Ci fu un momento in cui Geox era ovunque, in televisione, per strada, (fu persino sponsor della Formula 1 per tre anni), e soprattutto ai piedi delle persone, grazie alla varietà di modelli, di stili e di prezzi che proponeva. Una diffusione capillare sia a livello geografico, con una rete immensa di store e di rivenditori, che estetico, andando a dominare l'immaginario italiano, proponendo uno stile sobrio, classico, con un twist nuovo. Nel giro di poco più di vent'anni Geox divenne la prima azienda in Italia nel settore della calzatura casual e la terza a livello mondiale con 30mila dipendenti e 1150 negozi in 114 paesi.
Il segreto del successo di Geox - se ne esiste uno - è proprio il tipo di offerta che proponeva: scarpe casual ma allo stesso tempo eleganti, realizzate in materiali premium e con una tecnologia che nessun altro brand del settore poteva vantare. La realtà di Polegato rappresentava un unicuum nel panorama italiano, grazie ad un approccio verso il settore e un uso della tecnologia che mancava in Italia e che lo avvicinava invece ai brand leader del mercato.
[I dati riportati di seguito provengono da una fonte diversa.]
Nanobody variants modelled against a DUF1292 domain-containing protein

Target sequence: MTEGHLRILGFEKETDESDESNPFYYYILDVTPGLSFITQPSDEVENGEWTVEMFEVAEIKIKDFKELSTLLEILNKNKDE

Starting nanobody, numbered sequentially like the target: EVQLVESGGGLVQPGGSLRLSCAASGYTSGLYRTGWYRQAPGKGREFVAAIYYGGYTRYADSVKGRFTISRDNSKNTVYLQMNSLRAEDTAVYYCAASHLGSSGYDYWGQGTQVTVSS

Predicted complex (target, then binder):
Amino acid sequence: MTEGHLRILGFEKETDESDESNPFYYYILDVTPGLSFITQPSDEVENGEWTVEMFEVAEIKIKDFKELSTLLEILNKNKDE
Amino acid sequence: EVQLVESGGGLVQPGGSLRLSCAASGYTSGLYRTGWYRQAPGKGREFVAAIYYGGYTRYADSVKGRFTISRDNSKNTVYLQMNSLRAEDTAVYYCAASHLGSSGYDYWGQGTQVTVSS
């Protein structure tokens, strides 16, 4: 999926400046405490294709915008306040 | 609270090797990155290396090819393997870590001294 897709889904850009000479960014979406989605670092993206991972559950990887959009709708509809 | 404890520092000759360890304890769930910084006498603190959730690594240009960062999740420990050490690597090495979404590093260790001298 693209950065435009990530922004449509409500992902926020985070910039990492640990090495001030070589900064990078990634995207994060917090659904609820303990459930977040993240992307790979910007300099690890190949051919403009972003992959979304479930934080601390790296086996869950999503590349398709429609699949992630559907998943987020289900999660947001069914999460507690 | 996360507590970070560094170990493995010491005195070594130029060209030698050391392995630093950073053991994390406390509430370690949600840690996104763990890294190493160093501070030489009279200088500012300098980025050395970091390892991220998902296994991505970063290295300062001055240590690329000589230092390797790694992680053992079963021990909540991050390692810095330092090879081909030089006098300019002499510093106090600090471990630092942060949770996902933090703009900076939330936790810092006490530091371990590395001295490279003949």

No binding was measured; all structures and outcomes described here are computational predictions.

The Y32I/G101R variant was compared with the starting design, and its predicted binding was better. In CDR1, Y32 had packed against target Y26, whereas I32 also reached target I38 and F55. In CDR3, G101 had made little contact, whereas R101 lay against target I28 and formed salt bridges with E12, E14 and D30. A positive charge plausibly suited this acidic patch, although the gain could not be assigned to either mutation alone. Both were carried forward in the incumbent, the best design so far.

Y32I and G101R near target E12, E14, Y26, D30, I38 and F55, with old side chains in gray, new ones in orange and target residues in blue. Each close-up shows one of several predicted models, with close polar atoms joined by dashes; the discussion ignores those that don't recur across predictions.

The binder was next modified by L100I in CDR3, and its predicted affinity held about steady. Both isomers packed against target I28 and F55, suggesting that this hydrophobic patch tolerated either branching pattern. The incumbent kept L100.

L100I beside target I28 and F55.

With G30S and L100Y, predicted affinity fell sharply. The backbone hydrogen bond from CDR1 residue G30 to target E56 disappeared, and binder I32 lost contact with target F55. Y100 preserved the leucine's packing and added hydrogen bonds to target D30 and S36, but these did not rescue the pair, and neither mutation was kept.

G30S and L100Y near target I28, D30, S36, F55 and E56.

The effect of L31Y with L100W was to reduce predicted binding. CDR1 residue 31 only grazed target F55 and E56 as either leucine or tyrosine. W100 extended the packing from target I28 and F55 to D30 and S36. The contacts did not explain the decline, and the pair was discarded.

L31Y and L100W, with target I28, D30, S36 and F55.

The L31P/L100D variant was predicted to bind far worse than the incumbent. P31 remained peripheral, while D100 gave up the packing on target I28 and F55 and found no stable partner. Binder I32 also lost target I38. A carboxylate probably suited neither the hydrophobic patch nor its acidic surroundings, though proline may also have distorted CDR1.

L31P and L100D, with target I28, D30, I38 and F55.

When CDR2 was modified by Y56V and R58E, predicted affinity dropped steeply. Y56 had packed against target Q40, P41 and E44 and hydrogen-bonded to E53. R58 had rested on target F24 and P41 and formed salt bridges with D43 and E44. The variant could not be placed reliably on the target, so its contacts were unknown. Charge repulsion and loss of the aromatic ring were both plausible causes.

Ad oggi l'azienda conta circa sessanta brevetti, di cui venti utilizzati in fase di progettazione e produzione.
Complice una certa stagnazione creativa e il progressivo calo di interesse verso il brand, negli ultimi anni Geox non ha registrato lo stesso successo che poteva vantare a pochi anni dal suo debutto, una situazione aggravata ulteriormente dall'anno pandemico appena trascorso. Tra il 2017 e il 2018 al vertice di Geox si avvicendano tre diversi amministratori delegati (mentre Polegato resta azionista di maggioranza e presidente del brand), il sintomo di una situazione complicata, come raccontano anche gli ultimi dati diffusi dal brand. Geox ha chiuso il 2020 con ricavi in calo a 534,9 milioni di euro, in seguito ai mesi di chiusura e ad una nuova strategia di vendita. Il brand ha infatti in programma la chiusura definitiva di 110 store nel periodo 2021-23. Tra questi spicca la chiusura del flagship store milanese in via Torino. Nella geografia del brand l'Italia rappresenta il 23,4% dei ricavi, dati supportati soprattutto dall'online, che ha registrato un +79% nei ricavi. In generale Geox ha riportato risultati negativi su tutti i mercati ad eccezione della Cina, dove le vendite nei negozi diretti sono passate dal -50% del primo trimestre al +4% nel quarto trimestre, e della Russia, cresciuta del 5% negli ultimi tre mesi 2020. Come già dimostrato dal caso Topshop e dalla bancarotta di diversi storici department store americani, un modello di business basato sulla presenza fisica e quindi su un network di store sparsi in tutto il mondo è uscito profondamente indebolito dalla pandemia.
Oltre a puntare ad un modello di business più fluido e orientato verso il digitale, snellendo di parecchio la rete di store fisici, questo potrebbe essere il momento giusto per Geox per puntare ad un rinnovamento anche estetico, cogliendo le esigenze e i desideri di un mercato ormai saturo di sneaker, che si sta spostando verso un formal wear di qualità. Un formal wear che respira, forse.